Disabled social housing tenants should now have greater protection from eviction, following a ruling from the European Court of Human Rights (ECHR).
The ECHR found that courts should take the personal circumstances of tenants into account when deciding whether a social landlord has the right to possess a property.
The Equality and Human Rights Commission (EHRC) had intervened in the case to argue that social landlords had an obligation to consider whether an eviction was “proportionate”, particularly if the tenant was “vulnerable” because of a mental health condition, a physical impairment, learning difficulties or poor health.
The case arose from the eviction of eight tenants from properties leased from London and Quadrant Housing Trust In 1999. Their attempts to overturn the evictions in the UK courts were unsuccessful.
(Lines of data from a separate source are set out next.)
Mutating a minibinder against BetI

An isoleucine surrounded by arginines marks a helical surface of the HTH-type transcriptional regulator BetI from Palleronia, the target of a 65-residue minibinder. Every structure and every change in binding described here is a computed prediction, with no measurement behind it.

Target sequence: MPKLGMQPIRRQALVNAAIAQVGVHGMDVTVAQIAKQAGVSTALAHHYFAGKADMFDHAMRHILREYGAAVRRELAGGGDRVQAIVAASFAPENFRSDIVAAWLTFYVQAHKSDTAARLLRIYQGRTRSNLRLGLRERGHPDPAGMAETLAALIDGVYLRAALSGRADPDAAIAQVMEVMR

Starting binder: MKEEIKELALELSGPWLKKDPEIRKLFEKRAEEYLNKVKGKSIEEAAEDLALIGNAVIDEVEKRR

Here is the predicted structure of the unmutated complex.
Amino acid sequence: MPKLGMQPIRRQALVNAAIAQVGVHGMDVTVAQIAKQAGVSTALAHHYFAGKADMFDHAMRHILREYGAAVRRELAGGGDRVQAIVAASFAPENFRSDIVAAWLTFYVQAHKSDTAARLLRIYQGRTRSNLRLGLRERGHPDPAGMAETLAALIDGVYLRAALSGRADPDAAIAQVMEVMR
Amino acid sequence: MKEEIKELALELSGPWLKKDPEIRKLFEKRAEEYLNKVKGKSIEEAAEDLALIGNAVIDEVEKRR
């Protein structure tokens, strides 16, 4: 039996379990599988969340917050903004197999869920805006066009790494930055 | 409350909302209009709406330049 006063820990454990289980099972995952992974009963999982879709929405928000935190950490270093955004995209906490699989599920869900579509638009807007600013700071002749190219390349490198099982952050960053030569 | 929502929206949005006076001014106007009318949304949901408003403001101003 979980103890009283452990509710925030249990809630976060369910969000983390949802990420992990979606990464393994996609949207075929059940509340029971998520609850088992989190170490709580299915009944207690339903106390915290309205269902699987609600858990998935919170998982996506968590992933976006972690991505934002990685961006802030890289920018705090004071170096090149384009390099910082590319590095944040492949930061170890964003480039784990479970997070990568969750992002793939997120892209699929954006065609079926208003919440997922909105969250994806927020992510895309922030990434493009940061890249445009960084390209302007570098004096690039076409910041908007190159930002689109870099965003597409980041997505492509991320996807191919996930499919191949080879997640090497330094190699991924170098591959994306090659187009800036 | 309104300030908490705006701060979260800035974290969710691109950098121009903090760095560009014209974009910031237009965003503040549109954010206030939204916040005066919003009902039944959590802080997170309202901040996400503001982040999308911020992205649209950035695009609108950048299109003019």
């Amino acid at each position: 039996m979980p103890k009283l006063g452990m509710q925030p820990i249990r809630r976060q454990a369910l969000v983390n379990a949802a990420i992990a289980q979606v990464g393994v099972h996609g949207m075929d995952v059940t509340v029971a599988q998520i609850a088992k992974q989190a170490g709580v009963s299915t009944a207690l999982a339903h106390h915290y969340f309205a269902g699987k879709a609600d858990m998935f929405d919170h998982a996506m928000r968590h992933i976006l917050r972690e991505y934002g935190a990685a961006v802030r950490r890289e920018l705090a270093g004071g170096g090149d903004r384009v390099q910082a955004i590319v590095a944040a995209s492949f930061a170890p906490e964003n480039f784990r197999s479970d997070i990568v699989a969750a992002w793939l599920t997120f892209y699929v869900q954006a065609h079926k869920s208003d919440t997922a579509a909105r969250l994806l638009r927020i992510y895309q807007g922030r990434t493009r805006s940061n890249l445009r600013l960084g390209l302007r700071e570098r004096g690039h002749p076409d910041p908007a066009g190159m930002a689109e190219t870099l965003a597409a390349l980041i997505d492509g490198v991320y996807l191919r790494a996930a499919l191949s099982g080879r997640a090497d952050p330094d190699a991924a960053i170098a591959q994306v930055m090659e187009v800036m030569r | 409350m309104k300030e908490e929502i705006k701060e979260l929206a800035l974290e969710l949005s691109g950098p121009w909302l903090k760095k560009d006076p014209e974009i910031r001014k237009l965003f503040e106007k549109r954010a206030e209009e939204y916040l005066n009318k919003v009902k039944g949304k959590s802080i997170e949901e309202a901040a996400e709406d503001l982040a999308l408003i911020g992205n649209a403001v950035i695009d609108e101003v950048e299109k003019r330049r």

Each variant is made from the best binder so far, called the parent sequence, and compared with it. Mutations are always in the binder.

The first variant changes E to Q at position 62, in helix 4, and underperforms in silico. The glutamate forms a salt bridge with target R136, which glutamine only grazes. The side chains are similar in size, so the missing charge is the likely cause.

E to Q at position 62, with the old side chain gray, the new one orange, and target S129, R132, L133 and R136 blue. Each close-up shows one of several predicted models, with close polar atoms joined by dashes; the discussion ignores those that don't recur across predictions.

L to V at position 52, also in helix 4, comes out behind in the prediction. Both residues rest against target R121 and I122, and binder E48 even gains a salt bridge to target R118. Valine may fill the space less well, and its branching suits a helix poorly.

In appealing to the ECHR, the tenants argued that the eviction would breach their right to respect for their homes under the European Convention on Human Rights.
The ECHR ruled that anyone facing such an eviction has the right to have a court or tribunal rule on whether the eviction was “proportionate”.
The court found there had been a violation of the convention and awarded each applicant 2,000 euros in compensation.
John Wadham, the EHRC’s legal group director, said: “This decision does not prevent social landlords from evicting a tenant; what it does mean is that human rights – and the basic human right of respect for one’s home – is considered and balanced in making that decision.”
But he said that, because ECHR decisions are not “directly binding” on UK courts, other tenants and social landlords would have to wait for UK court decisions in similar cases before the full implications of the decision became clear, unless the government changed the law.
Wonta Ansah-Twum, head of disability discrimination and employment for Disability Law Service, said the ruling was “a very positive step forward for disabled people in social housing”.
She said that, although it would not have a “direct effect” on UK law, it would still have a significant impact, because barristers would be drawing it to the attention of the courts.
She said the courts would have to be “very careful from now on” when making a decision on whether to grant an eviction order.
A London and Quadrant spokesman said the decision had helped to establish the “boundaries” in a “very grey” and complex area of the law.
He said: “We will now study the implications of the ruling and use it to inform our services and procedures in the future.”